[Brief]: All lines in the records that carry the string "predicted" are to be shown.

[Entries shown]:

--- START ---

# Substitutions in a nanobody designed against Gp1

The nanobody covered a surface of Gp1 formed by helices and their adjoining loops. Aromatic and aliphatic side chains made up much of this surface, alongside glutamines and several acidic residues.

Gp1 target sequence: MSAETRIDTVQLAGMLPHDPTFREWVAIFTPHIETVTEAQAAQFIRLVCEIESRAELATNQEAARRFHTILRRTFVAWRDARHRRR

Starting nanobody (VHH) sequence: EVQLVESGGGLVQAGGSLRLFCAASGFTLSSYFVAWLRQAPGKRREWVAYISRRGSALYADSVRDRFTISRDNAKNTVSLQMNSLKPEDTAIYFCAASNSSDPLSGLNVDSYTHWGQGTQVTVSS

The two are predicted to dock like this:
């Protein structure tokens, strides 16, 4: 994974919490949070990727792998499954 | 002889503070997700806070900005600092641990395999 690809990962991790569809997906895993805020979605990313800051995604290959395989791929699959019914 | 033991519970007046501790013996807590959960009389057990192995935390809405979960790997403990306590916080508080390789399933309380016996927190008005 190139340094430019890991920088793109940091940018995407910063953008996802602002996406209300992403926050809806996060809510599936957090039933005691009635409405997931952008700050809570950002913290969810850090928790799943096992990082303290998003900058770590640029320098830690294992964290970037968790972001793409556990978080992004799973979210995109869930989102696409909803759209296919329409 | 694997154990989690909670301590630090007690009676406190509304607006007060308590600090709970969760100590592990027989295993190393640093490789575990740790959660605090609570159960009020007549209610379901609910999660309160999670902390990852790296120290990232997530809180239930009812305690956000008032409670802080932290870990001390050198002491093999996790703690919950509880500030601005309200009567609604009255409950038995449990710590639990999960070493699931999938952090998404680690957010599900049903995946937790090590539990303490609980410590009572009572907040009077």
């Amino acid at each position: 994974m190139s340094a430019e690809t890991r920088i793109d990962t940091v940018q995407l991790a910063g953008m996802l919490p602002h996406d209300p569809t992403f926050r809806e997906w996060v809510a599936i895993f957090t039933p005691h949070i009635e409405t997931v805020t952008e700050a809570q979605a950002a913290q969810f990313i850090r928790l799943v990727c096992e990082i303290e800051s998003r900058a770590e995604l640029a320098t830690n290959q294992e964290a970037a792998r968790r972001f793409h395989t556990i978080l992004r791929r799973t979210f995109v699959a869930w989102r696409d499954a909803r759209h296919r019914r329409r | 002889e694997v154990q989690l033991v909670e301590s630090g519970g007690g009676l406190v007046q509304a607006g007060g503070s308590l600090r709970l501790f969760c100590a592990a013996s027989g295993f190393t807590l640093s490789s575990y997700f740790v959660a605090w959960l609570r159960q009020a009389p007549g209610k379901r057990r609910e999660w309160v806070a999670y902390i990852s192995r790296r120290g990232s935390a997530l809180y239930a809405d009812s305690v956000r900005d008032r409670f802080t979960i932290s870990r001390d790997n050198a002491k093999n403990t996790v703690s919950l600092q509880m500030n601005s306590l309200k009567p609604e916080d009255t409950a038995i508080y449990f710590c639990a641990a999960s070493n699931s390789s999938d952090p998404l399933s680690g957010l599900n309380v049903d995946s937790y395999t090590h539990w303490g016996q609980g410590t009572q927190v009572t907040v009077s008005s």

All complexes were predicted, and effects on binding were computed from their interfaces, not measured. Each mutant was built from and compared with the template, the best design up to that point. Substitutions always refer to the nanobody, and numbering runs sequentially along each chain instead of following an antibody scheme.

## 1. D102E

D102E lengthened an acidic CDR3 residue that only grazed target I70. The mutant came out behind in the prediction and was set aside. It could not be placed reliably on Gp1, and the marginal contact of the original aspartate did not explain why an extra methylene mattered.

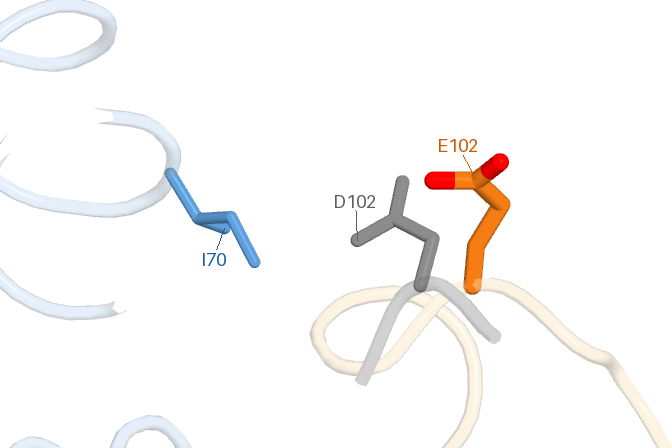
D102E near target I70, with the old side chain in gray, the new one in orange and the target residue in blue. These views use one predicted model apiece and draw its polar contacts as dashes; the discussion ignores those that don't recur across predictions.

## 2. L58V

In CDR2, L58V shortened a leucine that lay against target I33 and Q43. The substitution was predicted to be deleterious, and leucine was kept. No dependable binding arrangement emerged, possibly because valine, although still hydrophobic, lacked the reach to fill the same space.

--- END ---

[Solution to this problem]:
The two are predicted to dock like this:
All complexes were predicted, and effects on binding were computed from their interfaces, not measured. Each mutant was built from and compared with the template, the best design up to that point. Substitutions always refer to the nanobody, and numbering runs sequentially along each chain instead of following an antibody scheme.
D102E near target I70, with the old side chain in gray, the new one in orange and the target residue in blue. These views use one predicted model apiece and draw its polar contacts as dashes; the discussion ignores those that don't recur across predictions.
In CDR2, L58V shortened a leucine that lay against target I33 and Q43. The substitution was predicted to be deleterious, and leucine was kept. No dependable binding arrangement emerged, possibly because valine, although still hydrophobic, lacked the reach to fill the same space.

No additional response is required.